I blink down at the top of her head. “That’s because I’m delightful.”

She snorts. “It’s because you don’t make everything feel like a test.”

I kiss the top of her head because if I aim any lower I’m going to get distracted, and right now she needs steadiness more than hunger.

Eventually we start back toward the truck.

She steals half my cinnamon roll. I let her because I’m generous in victory. She says that isn’t what happened. I say history will remember me kindly.

By the time we get back to Ironwood, the knot between her shoulders has eased enough that I count the whole thing a success.

Then I see the barn, and everything in me goes hard.

The side service light is on, yellow against the dark. The office annex sits quiet. Too quiet.

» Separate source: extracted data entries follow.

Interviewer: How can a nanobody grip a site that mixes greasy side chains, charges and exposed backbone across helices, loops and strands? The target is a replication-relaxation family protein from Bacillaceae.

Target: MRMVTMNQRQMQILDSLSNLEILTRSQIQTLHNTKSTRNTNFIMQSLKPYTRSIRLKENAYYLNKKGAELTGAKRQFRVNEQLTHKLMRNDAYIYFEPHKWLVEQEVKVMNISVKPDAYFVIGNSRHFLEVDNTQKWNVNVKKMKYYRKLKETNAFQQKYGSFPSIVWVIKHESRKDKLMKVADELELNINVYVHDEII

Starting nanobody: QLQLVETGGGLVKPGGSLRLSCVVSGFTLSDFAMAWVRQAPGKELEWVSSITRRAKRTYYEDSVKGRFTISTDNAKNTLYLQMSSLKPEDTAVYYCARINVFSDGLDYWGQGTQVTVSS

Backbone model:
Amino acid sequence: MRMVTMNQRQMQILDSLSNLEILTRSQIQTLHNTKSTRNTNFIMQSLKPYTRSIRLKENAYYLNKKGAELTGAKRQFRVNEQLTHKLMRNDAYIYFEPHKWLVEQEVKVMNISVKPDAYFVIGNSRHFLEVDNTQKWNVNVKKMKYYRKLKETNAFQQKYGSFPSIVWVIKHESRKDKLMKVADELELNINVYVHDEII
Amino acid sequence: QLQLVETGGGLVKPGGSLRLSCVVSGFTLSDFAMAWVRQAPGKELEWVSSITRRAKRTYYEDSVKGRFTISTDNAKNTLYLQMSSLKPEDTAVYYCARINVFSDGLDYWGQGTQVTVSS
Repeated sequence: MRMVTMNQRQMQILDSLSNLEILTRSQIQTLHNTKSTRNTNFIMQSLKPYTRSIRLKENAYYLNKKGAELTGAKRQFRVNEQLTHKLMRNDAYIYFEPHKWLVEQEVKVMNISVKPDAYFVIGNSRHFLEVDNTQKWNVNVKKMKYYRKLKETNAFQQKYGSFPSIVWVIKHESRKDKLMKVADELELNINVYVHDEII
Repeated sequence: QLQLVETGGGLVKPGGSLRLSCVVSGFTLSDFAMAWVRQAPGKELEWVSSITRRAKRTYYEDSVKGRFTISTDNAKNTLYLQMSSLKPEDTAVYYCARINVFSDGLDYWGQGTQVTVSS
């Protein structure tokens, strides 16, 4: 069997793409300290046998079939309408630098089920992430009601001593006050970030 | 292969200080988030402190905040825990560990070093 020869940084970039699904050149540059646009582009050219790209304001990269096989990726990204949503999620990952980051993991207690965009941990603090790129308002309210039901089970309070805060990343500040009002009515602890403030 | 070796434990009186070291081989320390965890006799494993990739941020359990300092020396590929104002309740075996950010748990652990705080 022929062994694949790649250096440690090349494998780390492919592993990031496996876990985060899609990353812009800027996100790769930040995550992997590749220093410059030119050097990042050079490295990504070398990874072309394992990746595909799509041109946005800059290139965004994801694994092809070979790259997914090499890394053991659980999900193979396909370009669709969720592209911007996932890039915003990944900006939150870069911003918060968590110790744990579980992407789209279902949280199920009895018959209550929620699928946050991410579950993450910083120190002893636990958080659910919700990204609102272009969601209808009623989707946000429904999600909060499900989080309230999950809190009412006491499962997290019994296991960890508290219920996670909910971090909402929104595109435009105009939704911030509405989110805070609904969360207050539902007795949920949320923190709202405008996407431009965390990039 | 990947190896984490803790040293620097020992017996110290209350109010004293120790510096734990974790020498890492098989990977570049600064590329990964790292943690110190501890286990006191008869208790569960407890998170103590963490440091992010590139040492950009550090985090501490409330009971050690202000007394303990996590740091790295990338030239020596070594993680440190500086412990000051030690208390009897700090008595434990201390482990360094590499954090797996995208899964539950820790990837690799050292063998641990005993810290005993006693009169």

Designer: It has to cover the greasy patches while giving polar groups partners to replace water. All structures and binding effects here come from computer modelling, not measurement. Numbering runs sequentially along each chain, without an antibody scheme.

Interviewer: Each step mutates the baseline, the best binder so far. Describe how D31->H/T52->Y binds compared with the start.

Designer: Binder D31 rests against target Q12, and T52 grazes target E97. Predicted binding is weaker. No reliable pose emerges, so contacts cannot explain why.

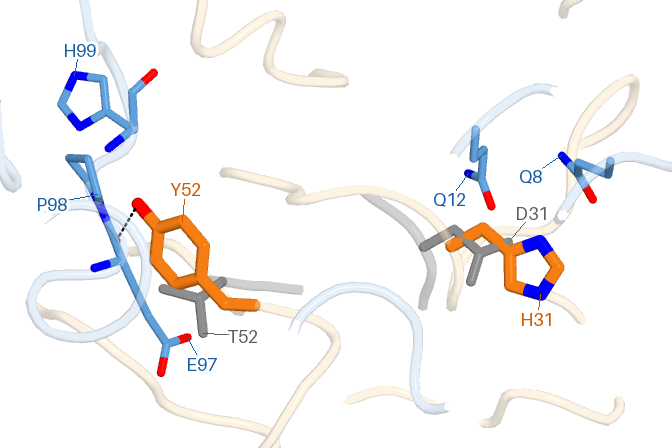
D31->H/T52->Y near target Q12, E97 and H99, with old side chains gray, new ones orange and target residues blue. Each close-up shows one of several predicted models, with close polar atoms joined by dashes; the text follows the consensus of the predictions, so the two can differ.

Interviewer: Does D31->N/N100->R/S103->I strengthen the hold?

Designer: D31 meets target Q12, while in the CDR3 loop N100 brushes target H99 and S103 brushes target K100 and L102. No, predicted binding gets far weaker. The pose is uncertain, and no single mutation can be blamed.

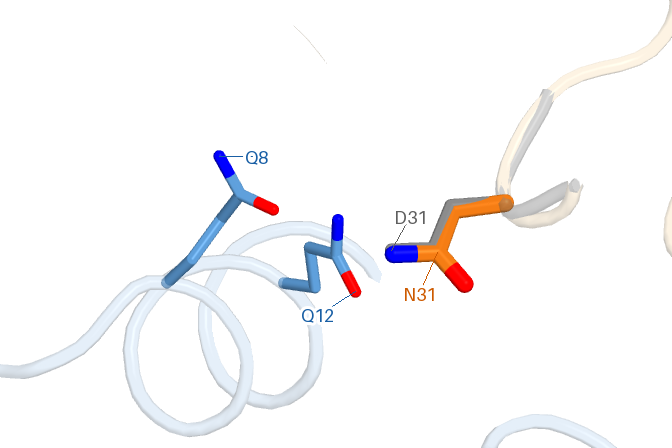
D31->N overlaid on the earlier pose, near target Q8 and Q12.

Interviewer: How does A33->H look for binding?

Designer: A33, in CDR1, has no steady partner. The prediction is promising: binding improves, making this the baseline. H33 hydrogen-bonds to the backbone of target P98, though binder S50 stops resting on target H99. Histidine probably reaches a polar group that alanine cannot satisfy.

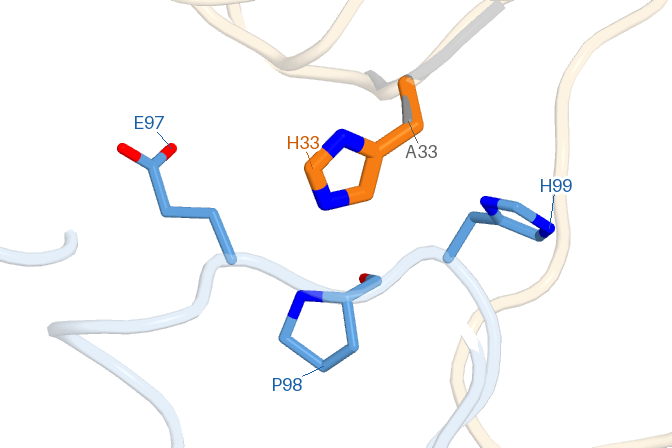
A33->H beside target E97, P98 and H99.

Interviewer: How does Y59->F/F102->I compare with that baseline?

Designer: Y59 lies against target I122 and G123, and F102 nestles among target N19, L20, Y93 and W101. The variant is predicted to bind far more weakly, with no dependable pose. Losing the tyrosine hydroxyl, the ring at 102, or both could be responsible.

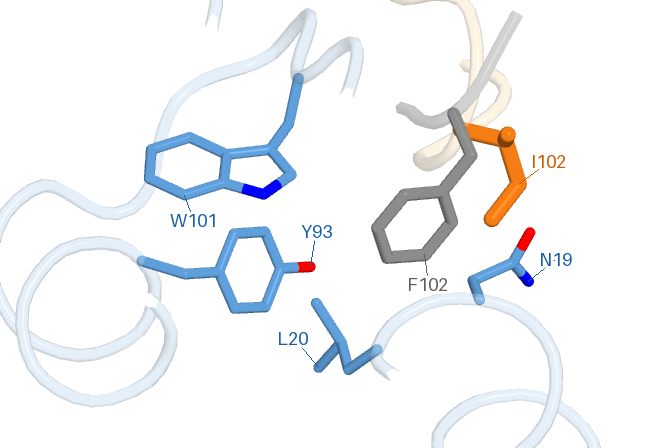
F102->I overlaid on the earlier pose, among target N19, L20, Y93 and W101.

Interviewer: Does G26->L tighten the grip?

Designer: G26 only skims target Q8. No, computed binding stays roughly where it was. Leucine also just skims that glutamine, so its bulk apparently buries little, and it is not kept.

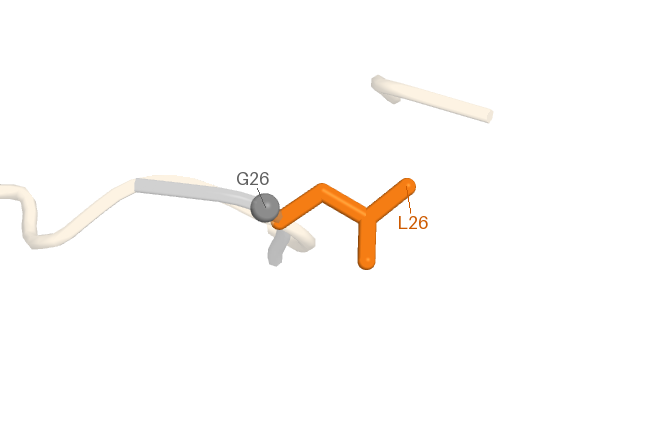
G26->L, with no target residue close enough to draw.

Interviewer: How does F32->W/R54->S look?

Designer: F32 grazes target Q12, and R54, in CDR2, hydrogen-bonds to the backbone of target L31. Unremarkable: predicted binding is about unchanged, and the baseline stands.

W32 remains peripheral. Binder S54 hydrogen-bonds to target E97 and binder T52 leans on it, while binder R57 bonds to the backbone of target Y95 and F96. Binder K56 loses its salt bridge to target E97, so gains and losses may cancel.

But it’s the tack room door that catches my eye.

Or rather the lock.

I stop walking so fast Annie nearly bumps into me.

“What?” she says.

I’m already moving.

“Duke?”

The lock on the barn side door is wrong.

The metal plate sits just a fraction off where it should. Fresh scrape marks around the housing. The wood near the latch splintered in a clean, mean little line that absolutely wasn’t there this afternoon.

Someone’s been at it.

I crouch, fingers brushing the edge of the damaged wood, checking the give without disturbing more than necessary.

Behind me, Annie goes still. “Tell me that’s old.”

I straighten slowly. “It’s not.”

Someone’s escalating. That’s all I can think.

They took her card. They left notes. They slipped through systems and access points and shadows. And now someone has put hands on the barn lock. They’re testing how close they can get, how many times they can touch this place before we stop them.

My jaw tightens hard enough to ache.

Annie steps beside me, face pale in the service light. “Duke.”

“I know.”

“Do you think they got in?”

I scan the door, the frame, the ground below it. “Don’t know yet.” I pull my phone from my pocket. “Stay with me.”

“I wasn’t planning to wander off.”

Normally I’d smile at that. Right now, I don’t have it in me.

Whoever this is isn’t backing off.

They’re getting bolder.

And if they think that means we’ll do the same thing we’ve always done. Tighten up, clean up the mess, move on…

They’ve made a very serious mistake.